My name is Cihan Encü.

I am one of the six men of a family with seven children. I was going to be 20 if I had been able to live three days more…

Dreaming was my prominent characteristic feature at school. I used to believe ‘our dreams are what colligate the ground and heavens’ and I wouldn’t tell them anyone to not to let them fade away and be destroyed.

I started the school with pleasure but I had to leave it before starting the high school. It is true that poverty was following us like a shadow but I had some problems which were greater than poverty…

As I got through single row ages, I started to realize that growing up was in fact something not very good. My father had a tumour in the brain and his state of health was deteriorating every day. Hospitals, doctors, examinations, medications…

It lasted three years like this, and he spent the last year of his life confined to bed….

I turned 15 without my father. The poet saying “Have you ever lost your father?/I have once, and I went blind” is right; being fatherless makes you blind…

The God is my witness; I cried for my father at every funeral after that day…

Just then it was my mother’s turn to die. She couldn’t regain consciousness after a traffic accident she had in 1999. She had brain surgeries three times but her weak body couldn’t endure it…

Me and my elder sister Bahar slept at hospital corridors for fifty two days after her last surgery, however it was in vain…

When my mother died, I wanted to go blind like that poet, but I couldn’t. I wanted to go away with my heart but I couldn’t leave the graves of my mum and dad…

Every new day was sorrow and every season autumn to me thereafter…

The God is my witness; I cried two times at every funeral after that day…

At each time, ‘my tears vanished into thin air, turned into a covey of pigeons and flew away’ to my mum and dad…

With the separation of our mother after that of our father, our only elder sister Bahar discontinued her university education and became a mother to us. After all these things, I kept saying that “The pain may also be killed one day!”

A long time afterwards, my elder brother Hüseyin got married. Marriage and a new home meant hope, happiness and expense and debt at the same time…

I didn’t allow my just married brother go that night, it fell to my share to be “one of the thirty four”.

I was one of those who went after the caravan that carried hope but met the fate of death… Some of them sacrifice their sleep for education, some for hunting and some for praying. It was our fight for bread that left us sleepless in the depth of the winter…

Everybody sang a ballad he loved. Singing the one I loved, with my sorrow on my neck and with the fire of a love in my heart, I was burning…

The castles I built in the air along the way could leastwise cool my heart down…

Not only we ourselves but also our houses turned into a bedlam on the way back home. They rained bombs on us, saying that we were violating the borders they themselves had drawn up in the middle of our lives. Those who had drawn lines on the earth of the God and laid claims to it slaughtered “thirty four” innocent people that night. They violated the borders of the God!

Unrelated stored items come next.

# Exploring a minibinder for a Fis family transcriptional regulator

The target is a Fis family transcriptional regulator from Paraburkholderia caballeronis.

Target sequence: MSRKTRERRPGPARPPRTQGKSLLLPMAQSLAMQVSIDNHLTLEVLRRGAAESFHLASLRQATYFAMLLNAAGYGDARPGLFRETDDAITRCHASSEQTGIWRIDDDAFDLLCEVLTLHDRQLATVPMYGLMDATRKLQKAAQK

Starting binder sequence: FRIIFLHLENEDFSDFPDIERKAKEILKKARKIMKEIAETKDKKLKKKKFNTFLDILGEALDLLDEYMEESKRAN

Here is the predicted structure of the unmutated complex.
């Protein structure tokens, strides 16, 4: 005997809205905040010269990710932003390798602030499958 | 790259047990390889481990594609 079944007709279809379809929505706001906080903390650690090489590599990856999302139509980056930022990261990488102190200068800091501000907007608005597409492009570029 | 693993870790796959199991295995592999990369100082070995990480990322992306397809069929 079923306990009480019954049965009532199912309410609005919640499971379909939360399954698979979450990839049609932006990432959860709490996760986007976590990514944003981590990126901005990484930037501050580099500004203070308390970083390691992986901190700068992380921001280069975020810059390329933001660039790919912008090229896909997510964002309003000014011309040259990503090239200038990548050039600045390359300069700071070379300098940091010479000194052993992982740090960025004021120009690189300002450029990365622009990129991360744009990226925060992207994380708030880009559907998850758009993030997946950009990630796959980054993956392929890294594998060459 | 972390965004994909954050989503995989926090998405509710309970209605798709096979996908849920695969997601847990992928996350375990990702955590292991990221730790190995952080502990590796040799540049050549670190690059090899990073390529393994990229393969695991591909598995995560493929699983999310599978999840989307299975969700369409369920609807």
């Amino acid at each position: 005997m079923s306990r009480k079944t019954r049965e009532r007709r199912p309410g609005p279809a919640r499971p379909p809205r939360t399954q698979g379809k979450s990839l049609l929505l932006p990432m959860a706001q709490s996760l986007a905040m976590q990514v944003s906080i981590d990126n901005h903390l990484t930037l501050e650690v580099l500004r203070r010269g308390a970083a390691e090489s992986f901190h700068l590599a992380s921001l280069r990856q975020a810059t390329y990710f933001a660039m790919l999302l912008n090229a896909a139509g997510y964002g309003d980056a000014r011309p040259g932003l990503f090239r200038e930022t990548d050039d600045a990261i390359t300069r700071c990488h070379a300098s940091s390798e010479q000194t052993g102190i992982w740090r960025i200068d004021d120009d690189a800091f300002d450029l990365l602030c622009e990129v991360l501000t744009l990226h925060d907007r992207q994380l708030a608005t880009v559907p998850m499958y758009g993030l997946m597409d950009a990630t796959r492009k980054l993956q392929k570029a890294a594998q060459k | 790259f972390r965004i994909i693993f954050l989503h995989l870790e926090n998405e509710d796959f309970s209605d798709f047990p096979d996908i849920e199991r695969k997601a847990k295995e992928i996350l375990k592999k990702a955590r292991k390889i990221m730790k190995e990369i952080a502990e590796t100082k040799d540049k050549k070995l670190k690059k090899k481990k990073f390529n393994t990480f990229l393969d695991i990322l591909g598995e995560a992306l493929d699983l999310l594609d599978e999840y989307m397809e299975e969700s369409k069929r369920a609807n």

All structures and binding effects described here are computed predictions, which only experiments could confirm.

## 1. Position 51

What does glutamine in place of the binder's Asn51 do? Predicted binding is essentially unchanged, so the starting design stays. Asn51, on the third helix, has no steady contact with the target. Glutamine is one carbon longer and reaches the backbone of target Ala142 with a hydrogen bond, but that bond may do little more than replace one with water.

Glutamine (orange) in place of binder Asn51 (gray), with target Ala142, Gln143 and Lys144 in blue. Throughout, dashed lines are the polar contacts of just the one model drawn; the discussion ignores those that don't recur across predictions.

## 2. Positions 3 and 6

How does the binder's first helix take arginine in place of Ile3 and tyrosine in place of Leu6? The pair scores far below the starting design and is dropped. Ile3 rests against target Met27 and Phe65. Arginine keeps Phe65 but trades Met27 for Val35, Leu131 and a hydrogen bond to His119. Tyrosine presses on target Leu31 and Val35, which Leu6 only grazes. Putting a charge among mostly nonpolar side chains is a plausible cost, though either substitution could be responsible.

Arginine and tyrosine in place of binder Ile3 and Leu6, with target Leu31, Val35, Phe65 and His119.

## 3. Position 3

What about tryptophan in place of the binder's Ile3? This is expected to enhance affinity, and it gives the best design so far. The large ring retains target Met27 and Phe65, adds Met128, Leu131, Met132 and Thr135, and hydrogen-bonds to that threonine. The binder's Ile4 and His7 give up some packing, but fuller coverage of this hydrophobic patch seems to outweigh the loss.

They collapsed the dream house in my heart and enshrouded me with my dreams…

My name is Cihan Encü, one whose sister kissed the blanket covering his body…

One who was left half-orphan at the age of 15 and orphan before 18 and one who passed way before seeing the age of 20… One soldier said us that “this would be our last smuggling”, it turned out to be our end…My shedding blood froze and I died… My murderer shall turn the light off whenever he wants to, I will recognize him from his darkness!



This may annoy you but I have several words to say;

I demand justice,

If the bombs that killed me didn’t kill the justice too…

Doesn’t everyone have the right to justice?

Or,

Should I apologize to the state because it has warted those huge, expensive bombs for killing me,

Should I thank the General Staff for not missing the target and for killing me?

* Platform for Justice for Roboski publishes the life story of 34 people from the villages of Roboski and Gülyazý who were killed by bombs on 28 December, 2011. These stories which will be published for 34 days are also sent to the offices of President, Prime Minister, Ministry of Justice and Interior Ministry via fax and mail.